10 reasons the financial services industry will rise again
Ignore the gloomsters! London’s financial scene is bouncing back in full form
It’s been a pretty miserable 12 months for the financial services industry.
Once London’s star sector, it has seen scandal after scandal drag it though the mud and the City has lost its title as the world’s largest financial centre to New York. As a kick to the battered ribs, it is expected to fall to third place by 2015 – trampled by Hong Kong.
It is fair to say we all need the financial services sector to recover. And quick smart. “It really is the heartbeat of the British economy,” says Geoff Fawcett, Director at Hays, the leading recruiting expert.
“At Hays we see a six month lag between what happens in the financial services sector and in the broader jobs market. If we see a rise in vacancies in the City, the rest follows eventually.”
But before you extract all of your cash from your banks accounts and use it to fashion a raft and set sail to Zurich, there are reasons to be positive. In fact hell! Why don’t we celebrate the reasons why London’s financial services industry is likely to rise again:
1. The FTSE is looking good so far
The FTSE sprang out of the stalls over New Year breaking through 6000 points on the first day of trading before rising to its highest level since Feb 2011 by the end of the first week of the year.
2. The UK has historically been a financial centre
You can’t argue with history and there have always been reasons for London’s financial success. “London has always been a strong global player, we have seen growth in the east but that has certainly slowed this year,” says Fawcett. “There isn’t a lot of evidence that there will be a monumental power shift – our position time zone wise means London will always have a pivotal position.”
3. Easing of onerous regulations
The Basel III rules have been eased which will make the lives of our banks a lot easier in terms of liquidity requirements. “The regulation environment is likely to have a lighter touch than many have expected or feared in 2013,” says Stephen Archer, business analyst and director of Spring Partnerships. “This is further supported by the easing of the onerousness of Basel III on bank balance sheets.”
4. Disruptive newcomers are pushing up standards
Start-up financial institutions like Metro Bank have been and allowing consumers to demand more from their banks. This will encourage confidence in banks as standards rise across the board.
5. A swathe of IPOs could be heading our way
Many firms have held off listing because of the poor market which means there must be a backlog of companies waiting to go public. The government and analysts are doing all they can to turn AIM into a prime destination for the UK and Europe’s technology companies. All of this could lead to a bumper IPO year.
6. London will continue to resist harmonisation from European regulation
Government and City officials have continued to ensure that potentially damaging rules from Brussels do not affect our financial services.
7. M&A activity is due to jump up in 2013
We have had a slow 12 months in terms of M&A activity and analysts such as Ernst & Young are hoping to see activity rise in 2013.

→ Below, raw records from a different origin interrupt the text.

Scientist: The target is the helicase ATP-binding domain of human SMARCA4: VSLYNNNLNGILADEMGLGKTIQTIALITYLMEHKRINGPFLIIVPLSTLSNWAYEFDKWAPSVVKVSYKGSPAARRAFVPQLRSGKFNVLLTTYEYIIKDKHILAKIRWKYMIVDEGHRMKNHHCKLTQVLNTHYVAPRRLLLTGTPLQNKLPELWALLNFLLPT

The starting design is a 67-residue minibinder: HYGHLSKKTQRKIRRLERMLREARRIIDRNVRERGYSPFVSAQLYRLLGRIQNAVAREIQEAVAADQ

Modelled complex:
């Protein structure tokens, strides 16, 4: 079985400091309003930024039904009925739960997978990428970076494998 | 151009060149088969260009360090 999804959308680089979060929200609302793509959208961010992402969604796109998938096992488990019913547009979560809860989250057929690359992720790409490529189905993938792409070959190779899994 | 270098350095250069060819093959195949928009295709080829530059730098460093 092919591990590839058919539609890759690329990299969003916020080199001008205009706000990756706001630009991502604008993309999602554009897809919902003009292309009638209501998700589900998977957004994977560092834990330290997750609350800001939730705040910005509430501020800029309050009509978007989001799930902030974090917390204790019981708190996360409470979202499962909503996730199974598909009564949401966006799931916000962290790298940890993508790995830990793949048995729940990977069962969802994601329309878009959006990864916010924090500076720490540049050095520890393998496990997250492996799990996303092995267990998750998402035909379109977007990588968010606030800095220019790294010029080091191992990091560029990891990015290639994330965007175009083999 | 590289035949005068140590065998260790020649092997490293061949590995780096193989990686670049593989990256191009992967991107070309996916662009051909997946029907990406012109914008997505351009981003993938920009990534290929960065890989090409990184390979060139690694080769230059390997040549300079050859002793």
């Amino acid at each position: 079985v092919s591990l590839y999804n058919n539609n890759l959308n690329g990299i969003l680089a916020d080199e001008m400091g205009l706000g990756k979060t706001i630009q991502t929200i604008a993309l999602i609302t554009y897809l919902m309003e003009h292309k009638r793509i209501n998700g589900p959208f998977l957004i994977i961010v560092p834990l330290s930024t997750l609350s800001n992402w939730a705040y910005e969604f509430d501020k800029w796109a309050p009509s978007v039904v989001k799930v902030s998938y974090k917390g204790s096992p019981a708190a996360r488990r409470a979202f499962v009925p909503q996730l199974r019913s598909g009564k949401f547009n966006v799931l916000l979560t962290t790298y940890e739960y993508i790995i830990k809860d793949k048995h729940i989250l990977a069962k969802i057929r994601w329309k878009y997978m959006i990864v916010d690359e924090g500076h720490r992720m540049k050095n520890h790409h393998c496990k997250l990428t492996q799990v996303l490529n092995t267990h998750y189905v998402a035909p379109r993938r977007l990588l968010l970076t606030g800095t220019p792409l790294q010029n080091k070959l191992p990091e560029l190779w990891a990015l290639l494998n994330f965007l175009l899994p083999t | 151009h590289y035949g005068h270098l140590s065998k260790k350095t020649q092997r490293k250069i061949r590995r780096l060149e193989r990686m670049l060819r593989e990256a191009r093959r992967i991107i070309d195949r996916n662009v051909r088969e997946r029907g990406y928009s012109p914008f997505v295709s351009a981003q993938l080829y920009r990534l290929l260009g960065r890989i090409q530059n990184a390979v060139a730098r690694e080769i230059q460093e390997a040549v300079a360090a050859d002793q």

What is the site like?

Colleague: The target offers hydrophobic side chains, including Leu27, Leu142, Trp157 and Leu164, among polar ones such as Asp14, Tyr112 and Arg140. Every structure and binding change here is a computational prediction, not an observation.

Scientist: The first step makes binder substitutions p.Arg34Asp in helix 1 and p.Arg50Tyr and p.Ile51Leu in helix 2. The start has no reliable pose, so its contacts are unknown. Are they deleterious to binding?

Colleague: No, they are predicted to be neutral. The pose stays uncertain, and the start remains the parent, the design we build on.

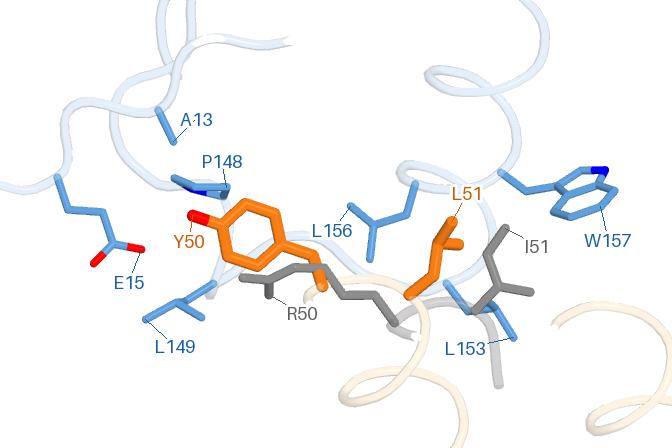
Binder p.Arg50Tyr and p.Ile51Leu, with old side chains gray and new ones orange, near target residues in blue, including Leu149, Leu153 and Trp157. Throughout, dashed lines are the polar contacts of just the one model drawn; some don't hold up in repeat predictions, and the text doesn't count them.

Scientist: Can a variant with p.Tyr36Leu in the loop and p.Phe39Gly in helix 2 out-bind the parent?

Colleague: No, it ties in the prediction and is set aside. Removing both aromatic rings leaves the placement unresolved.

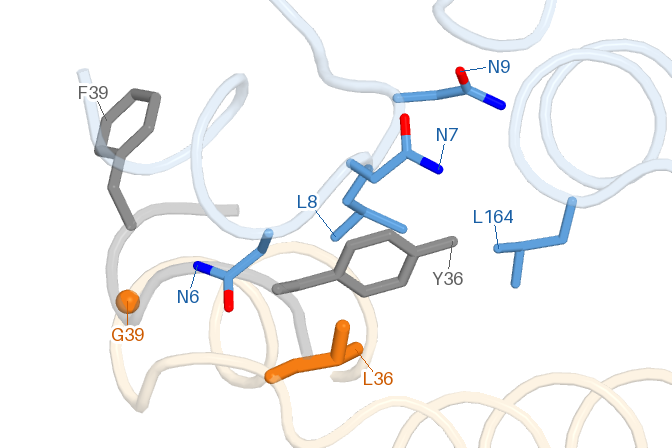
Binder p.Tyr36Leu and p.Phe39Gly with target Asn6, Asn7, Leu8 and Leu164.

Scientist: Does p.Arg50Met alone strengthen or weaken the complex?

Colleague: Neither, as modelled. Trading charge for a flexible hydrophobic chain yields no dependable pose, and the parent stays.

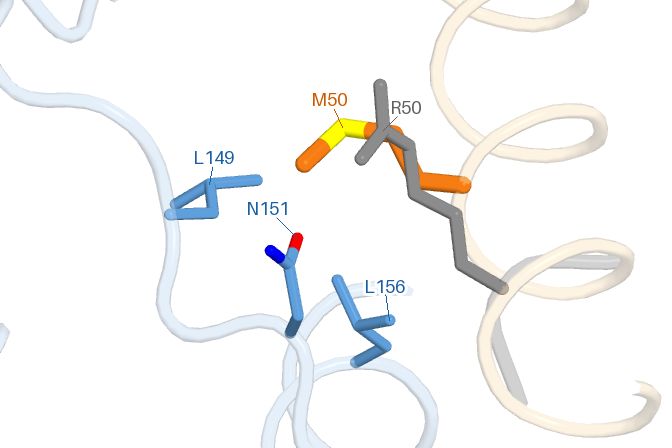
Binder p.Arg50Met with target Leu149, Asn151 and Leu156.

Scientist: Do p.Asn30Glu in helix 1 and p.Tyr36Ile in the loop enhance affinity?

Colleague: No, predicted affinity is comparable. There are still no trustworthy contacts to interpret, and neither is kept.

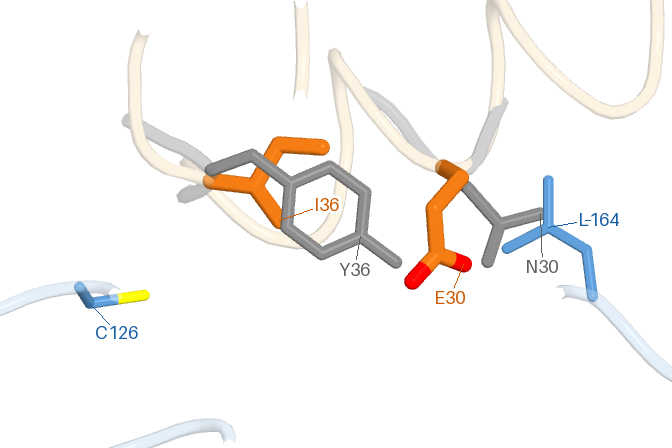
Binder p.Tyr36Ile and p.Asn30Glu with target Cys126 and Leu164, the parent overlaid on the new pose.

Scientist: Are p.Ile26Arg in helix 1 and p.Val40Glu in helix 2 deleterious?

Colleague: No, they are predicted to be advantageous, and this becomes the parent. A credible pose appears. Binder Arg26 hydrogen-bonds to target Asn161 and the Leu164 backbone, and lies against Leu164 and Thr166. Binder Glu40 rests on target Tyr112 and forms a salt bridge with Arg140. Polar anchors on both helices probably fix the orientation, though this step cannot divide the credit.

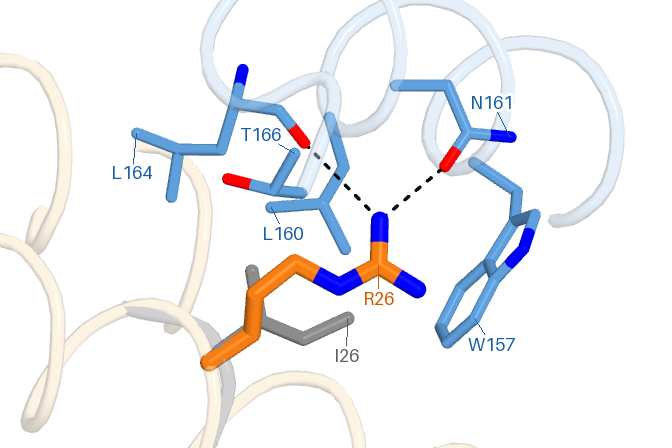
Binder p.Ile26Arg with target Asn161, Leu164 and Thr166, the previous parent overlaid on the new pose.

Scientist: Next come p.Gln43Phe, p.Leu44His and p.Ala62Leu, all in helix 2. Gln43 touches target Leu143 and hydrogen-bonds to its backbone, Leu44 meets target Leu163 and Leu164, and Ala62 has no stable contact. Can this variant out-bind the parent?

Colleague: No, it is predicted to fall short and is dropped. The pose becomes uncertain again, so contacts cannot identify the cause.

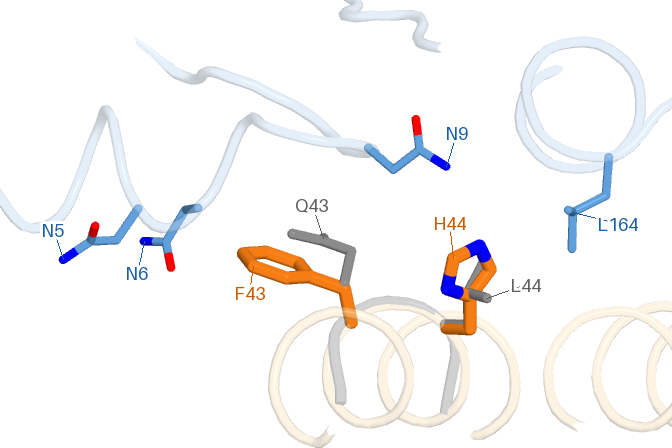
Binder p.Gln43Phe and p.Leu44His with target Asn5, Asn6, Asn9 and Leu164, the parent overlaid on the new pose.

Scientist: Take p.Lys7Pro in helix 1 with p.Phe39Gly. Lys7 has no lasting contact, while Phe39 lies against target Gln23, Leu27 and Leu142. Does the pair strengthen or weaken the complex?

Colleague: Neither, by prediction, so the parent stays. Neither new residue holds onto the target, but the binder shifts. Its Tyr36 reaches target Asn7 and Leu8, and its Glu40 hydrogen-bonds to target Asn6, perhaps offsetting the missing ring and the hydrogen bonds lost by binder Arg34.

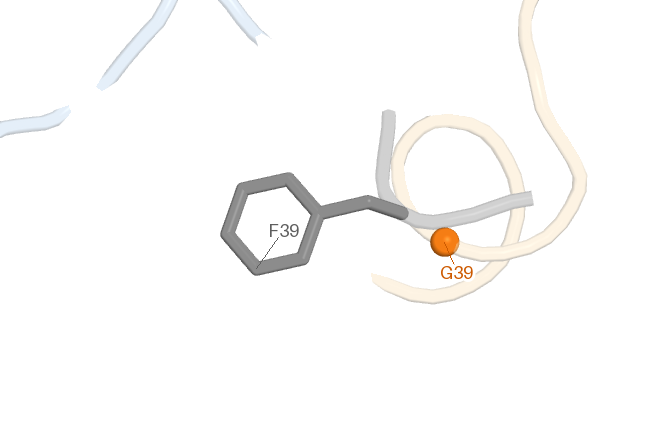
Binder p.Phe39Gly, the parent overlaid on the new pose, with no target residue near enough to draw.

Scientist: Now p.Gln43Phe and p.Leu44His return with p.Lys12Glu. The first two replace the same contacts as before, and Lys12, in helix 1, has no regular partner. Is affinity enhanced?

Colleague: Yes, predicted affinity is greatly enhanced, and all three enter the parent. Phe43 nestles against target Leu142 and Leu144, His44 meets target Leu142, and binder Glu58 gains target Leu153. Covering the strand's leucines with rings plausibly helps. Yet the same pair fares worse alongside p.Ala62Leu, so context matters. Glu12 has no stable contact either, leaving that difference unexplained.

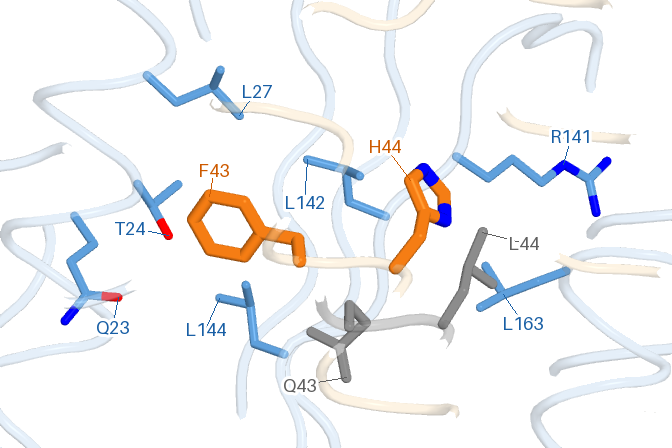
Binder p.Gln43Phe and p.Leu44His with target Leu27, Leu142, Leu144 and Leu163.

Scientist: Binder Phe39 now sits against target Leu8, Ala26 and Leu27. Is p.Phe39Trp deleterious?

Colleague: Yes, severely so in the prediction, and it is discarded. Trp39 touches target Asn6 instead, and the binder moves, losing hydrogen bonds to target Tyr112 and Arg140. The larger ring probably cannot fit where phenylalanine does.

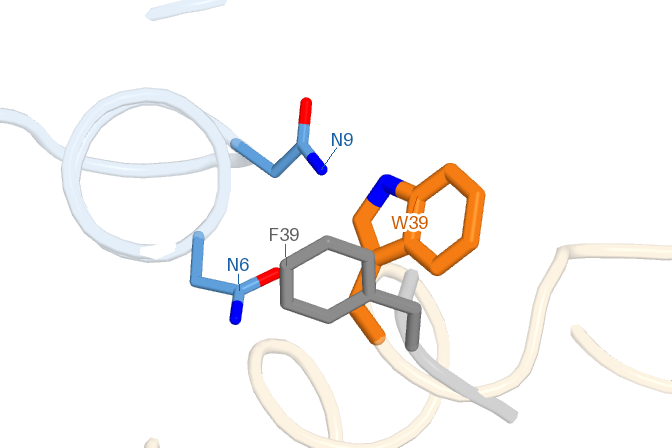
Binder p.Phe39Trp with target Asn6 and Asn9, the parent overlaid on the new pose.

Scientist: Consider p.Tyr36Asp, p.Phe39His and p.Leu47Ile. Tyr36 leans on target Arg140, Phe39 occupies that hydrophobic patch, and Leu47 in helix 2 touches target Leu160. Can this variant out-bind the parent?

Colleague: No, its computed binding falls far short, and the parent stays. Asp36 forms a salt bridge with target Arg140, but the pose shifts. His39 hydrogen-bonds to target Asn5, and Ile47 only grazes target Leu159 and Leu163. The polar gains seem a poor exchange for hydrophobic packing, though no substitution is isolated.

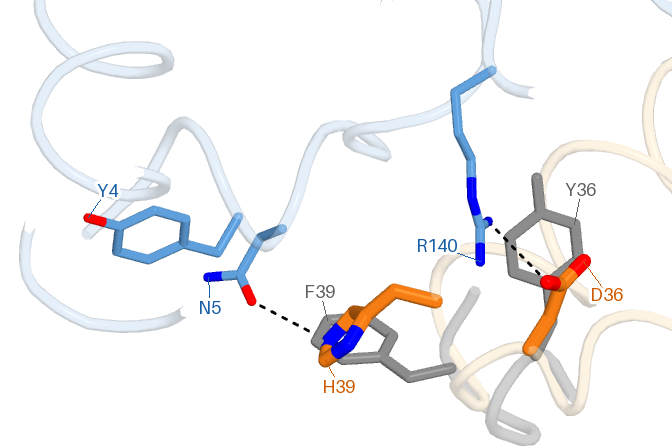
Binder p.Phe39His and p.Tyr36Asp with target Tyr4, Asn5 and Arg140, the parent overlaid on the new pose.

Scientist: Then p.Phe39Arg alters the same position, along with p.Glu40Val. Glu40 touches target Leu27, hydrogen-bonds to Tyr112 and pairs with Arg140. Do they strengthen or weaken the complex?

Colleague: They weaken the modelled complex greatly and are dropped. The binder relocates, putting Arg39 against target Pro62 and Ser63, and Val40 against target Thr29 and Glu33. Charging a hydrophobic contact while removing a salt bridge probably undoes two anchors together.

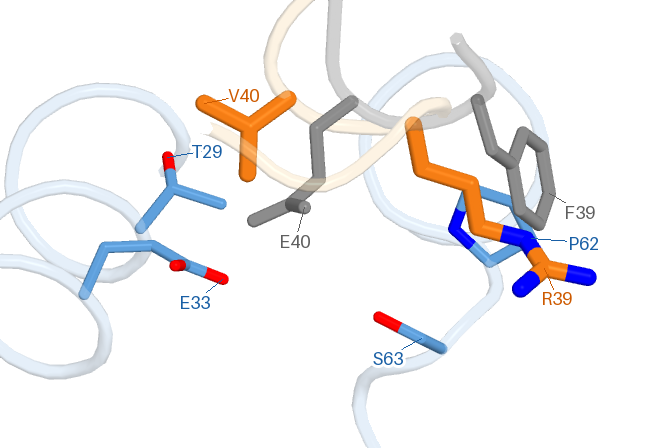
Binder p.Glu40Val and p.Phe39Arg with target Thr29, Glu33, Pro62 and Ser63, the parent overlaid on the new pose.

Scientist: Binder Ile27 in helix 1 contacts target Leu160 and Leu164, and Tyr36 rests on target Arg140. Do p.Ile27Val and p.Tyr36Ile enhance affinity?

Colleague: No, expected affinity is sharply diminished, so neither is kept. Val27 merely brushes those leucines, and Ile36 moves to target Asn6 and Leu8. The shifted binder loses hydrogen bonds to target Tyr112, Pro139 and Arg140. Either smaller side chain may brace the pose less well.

“In the short-term corporates are hesitant to do deals; nevertheless there is huge pressure for companies to grow in the sluggish economy and M&A opportunity exists for those companies willing to be bold in today’s market,” says Richard Jeanneret, America’s Vice-Chair, Transaction Advisory Services for the global Ernst & Young organisation.
8. Pensions are drastically underfunded and will need to be topped up
According to the FT Advisor British pensions are dangerously underfunded meaning people will have to start paying into them soon or deal with severe consequences after they retire.
9. The Bank of England is getting a shake-up
Sir Mervyn King is about to wave goodbye to his tenure as governor of the Bank of England. New blood and fresh eyes might be just what we need in the form of Mark Carney.
“The FSA and Bank of England are changing their responsibilities and I think that will may well fuel some opportunity and I think it’s a bold move to bring an outsider in with a fresh pair of eyes,” says Fawcett.
10. The financial industry is willing to embrace change
Buying behaviours are changing and technology is advancing. This offers both old and new financial institutions plenty of opportunity to innovate and grow.
“With retail customers’ buying behaviours and expectations changing, we expect to see more innovation and vertical integration,” says Tony Virdi, Vice President and Head of Banking and Financial Services in the UK & Ireland, Cognizant
“These customer behaviours and expectations are both driven and supported by game-changing technological innovations such as mobile payments, the digital wallet, the rise of eCommerce and mobile money; all generating many opportunities for both new emerging players as well as established companies.”